Robert Plaze, deputy director of the Securities and Exchange Commission’s Division of Investment Management spoke about the changes and improvements being made by the SEC.  He indicated that the SEC has established a new division, the Asset Management Unit that is a part of the SEC’s Division of Enforcement.  In Mr. Plaze’s words, “this unit is dedicated to suing you (the CCO)”.  The unit is staffed by people who, in Mr. Plaze’s  words, “understand the asset management business”.  The unit will be  and collaborating with not only the investment management division but also with the agency’s Office of Compliance Inspections and Examinations.  Mr. Plaze indicated that the unit has allowed the SEC to be more effective in it’s oversight of registered investment advisers as well as providing them with the ability to perform more effective examinations.  This new unit has been tasked with ensuring that every investment advisory firm has adopted accurate, adequate written compliance policies and procedures.

Other industry experts speaking at the conference spoke about the need for investment advisor CCO’s to be “qualified” and be treated as if the individual is a principal in the firm, even if this person does not retain any firm ownership.  They recommended that CCO’s be involved in every facet of the firm’s day to day activities and that their should be good communications between the CCO and the firm’s management in regards to the on-going compliance management program.

DOL Service Provider Fee Disclosures

Tuesday, March 13th, 2012

On February 2, 2012, the DOL released its final rule on service provider fee disclosures.  These disclosures are required pursuant to Section 408(b)(2) of ERISA, which generally sets forth a statutory exemption to the prohibited transaction rules for reasonable and necessary service provider arrangements. The final rule requires covered service providers to disclose information about their compensation and potential conflicts of interest. The deadline to comply is July 1, 2012.

The final rule requires “covered service providers” to (1) provide “responsible plan fiduciaries” with information they need to assess the reasonableness of total compensation, both direct and indirect, received by the provider, its affiliates, and/or subcontractors; (2) identify potential conflicts of interest; and (3) satisfy reporting and disclosure requirements under Title I of ERISA.

The final rule applies to ERISA-covered defined benefit and defined contribution pension plans.  Furthermore, the final rule covers providers who expect at least $1,000 in compensation to be received for services to a covered plan. It applies to, among others, fiduciary service providers to a covered plan or to a “plan asset” vehicle in which such plan invests and investment advisers registered under federal or state laws.

Finally, the final rule does not set forth a specific format for the required disclosures. However, it does include an appendix with a sample Guide to Services and Compensation.

SEC Grants Additional Registration Relief to Certain Special Purpose Vehicles Created by Registered Advisers

Tuesday, March 13th, 2012

On January 18, 2012, the staff of the SEC’s Division of Investment Management issued a no-action letter to the American Bar Association’s Committee on Hedge Funds providing additional guidance and expanded relief from registration for certain special purpose vehicles (“SPVs”) created by a registered investment adviser.

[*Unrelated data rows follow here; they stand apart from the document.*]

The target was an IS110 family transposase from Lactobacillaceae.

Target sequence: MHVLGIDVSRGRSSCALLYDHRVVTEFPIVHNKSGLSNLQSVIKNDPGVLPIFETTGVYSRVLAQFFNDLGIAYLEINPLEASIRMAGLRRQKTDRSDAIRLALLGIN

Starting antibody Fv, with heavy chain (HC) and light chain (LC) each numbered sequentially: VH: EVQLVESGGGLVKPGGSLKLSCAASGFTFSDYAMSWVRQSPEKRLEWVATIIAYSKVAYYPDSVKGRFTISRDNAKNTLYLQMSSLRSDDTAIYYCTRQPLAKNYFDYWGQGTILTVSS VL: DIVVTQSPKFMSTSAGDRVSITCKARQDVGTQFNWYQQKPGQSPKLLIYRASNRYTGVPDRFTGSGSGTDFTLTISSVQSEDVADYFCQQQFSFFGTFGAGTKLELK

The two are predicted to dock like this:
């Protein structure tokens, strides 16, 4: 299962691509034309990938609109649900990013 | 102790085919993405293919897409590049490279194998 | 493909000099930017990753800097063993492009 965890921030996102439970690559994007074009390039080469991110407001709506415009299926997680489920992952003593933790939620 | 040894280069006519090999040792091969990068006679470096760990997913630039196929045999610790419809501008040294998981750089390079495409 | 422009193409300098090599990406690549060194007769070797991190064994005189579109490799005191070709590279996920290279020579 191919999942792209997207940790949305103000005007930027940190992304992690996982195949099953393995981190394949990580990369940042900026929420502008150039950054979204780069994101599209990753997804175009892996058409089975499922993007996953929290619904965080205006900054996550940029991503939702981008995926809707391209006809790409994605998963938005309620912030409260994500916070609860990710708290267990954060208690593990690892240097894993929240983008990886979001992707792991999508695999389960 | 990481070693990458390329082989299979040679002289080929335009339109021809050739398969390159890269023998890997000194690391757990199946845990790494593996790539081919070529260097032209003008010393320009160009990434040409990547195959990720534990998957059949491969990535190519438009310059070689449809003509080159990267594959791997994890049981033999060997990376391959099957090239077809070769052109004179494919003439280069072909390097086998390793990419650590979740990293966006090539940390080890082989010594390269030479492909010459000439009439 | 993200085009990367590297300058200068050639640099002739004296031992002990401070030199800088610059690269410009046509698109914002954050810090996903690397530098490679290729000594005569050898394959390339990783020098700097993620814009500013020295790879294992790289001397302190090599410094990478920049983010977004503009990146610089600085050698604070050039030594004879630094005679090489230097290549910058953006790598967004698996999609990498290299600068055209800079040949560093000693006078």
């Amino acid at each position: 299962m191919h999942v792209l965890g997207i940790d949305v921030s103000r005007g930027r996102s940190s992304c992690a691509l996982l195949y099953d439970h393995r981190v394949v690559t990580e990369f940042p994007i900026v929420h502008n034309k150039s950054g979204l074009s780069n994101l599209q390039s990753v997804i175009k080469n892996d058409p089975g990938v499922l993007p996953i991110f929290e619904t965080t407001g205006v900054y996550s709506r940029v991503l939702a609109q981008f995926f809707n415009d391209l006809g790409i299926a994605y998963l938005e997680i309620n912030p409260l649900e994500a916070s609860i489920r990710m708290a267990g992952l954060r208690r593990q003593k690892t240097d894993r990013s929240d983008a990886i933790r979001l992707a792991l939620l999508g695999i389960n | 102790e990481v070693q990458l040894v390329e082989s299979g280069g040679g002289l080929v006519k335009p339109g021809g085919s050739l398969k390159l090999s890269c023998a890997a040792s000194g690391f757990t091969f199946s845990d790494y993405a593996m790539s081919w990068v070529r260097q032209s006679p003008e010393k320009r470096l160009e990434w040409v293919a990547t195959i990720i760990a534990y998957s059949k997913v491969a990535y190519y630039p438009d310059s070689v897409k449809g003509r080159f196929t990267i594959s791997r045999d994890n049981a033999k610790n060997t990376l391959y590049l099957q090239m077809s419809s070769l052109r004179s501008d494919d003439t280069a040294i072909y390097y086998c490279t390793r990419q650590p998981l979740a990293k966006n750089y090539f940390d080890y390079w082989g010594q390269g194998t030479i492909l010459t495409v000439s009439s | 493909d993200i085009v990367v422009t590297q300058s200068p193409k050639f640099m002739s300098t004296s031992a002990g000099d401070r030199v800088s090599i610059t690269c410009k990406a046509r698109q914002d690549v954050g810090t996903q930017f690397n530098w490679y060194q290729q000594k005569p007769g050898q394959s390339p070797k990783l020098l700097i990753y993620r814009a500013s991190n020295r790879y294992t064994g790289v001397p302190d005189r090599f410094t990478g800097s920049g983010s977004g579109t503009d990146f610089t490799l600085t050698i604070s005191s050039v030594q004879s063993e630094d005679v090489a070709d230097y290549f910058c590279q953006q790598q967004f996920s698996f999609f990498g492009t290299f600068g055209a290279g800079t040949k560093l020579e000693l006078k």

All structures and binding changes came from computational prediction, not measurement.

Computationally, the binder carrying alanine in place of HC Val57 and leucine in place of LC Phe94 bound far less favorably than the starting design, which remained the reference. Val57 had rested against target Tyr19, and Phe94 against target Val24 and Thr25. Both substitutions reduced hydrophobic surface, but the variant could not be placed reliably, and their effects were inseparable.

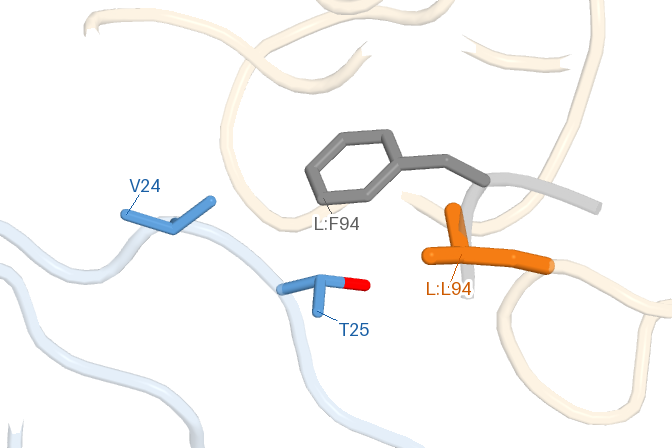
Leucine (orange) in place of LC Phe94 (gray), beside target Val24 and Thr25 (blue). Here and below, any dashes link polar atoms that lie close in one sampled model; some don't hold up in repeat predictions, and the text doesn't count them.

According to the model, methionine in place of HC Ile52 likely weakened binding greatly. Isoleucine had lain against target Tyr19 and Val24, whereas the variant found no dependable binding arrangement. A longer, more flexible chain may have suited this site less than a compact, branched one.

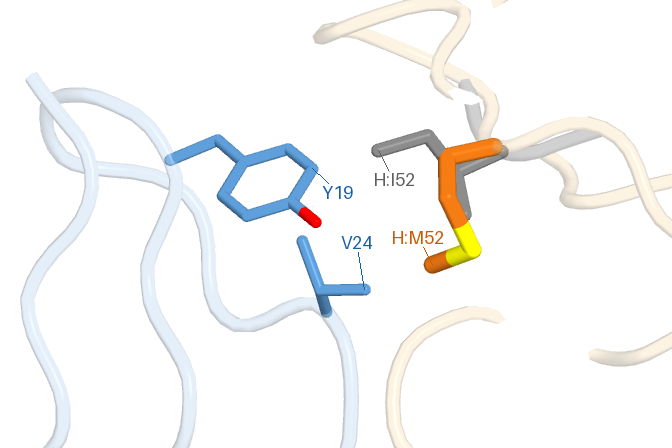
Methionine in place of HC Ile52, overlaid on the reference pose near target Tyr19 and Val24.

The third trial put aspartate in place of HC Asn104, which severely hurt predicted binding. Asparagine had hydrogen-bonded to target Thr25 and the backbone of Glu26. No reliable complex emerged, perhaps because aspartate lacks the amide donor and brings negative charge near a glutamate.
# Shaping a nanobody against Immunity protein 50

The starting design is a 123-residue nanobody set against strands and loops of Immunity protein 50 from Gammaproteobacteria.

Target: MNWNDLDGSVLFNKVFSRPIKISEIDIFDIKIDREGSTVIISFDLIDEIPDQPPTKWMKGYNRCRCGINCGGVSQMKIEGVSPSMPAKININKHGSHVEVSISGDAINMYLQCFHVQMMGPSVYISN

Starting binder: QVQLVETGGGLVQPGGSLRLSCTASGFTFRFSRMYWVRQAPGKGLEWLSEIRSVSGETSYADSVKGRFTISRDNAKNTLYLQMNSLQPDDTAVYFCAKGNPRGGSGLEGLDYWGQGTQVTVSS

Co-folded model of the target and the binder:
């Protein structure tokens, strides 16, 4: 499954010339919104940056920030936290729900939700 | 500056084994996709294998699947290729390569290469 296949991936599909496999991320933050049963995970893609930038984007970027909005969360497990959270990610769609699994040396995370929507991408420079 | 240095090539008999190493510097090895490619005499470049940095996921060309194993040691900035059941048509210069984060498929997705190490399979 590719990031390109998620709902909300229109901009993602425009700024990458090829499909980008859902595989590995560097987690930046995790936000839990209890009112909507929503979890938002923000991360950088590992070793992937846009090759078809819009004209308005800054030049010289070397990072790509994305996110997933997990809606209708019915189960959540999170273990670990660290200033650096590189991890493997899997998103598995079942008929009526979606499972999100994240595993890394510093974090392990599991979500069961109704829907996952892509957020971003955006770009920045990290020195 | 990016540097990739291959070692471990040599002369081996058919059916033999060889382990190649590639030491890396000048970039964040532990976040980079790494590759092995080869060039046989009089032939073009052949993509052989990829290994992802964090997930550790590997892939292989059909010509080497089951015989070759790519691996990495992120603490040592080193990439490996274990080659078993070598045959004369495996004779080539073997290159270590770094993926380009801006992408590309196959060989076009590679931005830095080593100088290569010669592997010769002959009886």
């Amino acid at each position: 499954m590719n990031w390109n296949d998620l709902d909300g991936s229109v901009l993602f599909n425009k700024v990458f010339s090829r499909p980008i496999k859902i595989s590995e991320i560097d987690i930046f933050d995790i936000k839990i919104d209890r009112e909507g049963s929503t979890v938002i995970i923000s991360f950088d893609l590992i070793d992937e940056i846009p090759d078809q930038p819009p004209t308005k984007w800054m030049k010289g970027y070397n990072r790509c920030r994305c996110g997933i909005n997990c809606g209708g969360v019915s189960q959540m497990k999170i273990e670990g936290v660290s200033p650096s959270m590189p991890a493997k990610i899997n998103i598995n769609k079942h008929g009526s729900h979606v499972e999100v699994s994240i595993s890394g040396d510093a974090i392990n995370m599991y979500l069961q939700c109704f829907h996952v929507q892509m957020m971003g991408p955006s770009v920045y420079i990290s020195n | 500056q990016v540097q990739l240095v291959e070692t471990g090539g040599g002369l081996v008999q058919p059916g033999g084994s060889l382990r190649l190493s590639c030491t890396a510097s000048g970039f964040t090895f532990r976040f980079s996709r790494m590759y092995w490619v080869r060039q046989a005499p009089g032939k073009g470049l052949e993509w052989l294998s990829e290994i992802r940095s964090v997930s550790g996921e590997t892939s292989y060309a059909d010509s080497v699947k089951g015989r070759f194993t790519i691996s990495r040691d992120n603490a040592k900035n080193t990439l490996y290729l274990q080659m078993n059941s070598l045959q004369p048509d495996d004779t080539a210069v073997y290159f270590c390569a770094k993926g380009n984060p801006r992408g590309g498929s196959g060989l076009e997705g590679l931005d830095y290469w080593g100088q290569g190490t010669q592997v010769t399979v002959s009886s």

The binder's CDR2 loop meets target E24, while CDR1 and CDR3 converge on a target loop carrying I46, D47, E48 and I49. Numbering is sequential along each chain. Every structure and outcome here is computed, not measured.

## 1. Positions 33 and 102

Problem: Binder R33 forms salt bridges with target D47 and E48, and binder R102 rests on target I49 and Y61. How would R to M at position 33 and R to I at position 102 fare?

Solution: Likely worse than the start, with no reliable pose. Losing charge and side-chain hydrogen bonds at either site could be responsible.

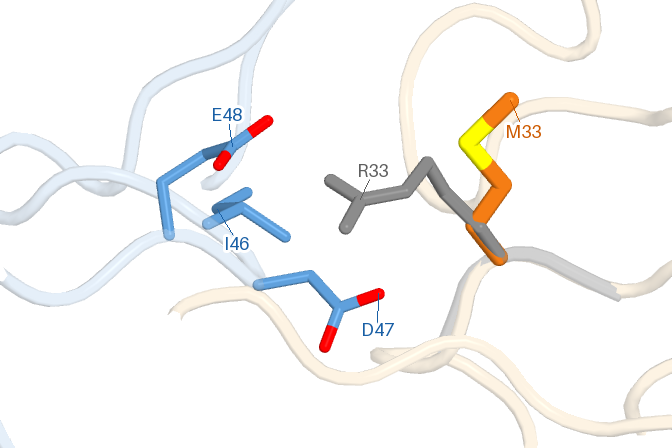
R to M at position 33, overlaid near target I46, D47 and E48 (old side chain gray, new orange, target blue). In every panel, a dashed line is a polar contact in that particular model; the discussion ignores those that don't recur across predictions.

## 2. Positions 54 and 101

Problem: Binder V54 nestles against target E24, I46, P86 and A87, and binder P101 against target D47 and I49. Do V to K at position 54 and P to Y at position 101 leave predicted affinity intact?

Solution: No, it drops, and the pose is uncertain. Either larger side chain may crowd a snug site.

The SEC staff confirmed existing conditional relief from registration as an investment adviser for certain SPVs despite recent amendments to the Advisers Act, pursuant to Dodd-Frank.  In addition, the scope of the relief from registration was expanded to apply to multiple SPVs created by a registered adviser (including those not acting as a private fund’s general partner or managing member), as well as SPVs with independent directors.  Significantly, the SEC staff indicated that it would be permissible if only one adviser of a group of related advisers registers, provided that certain conditions are met.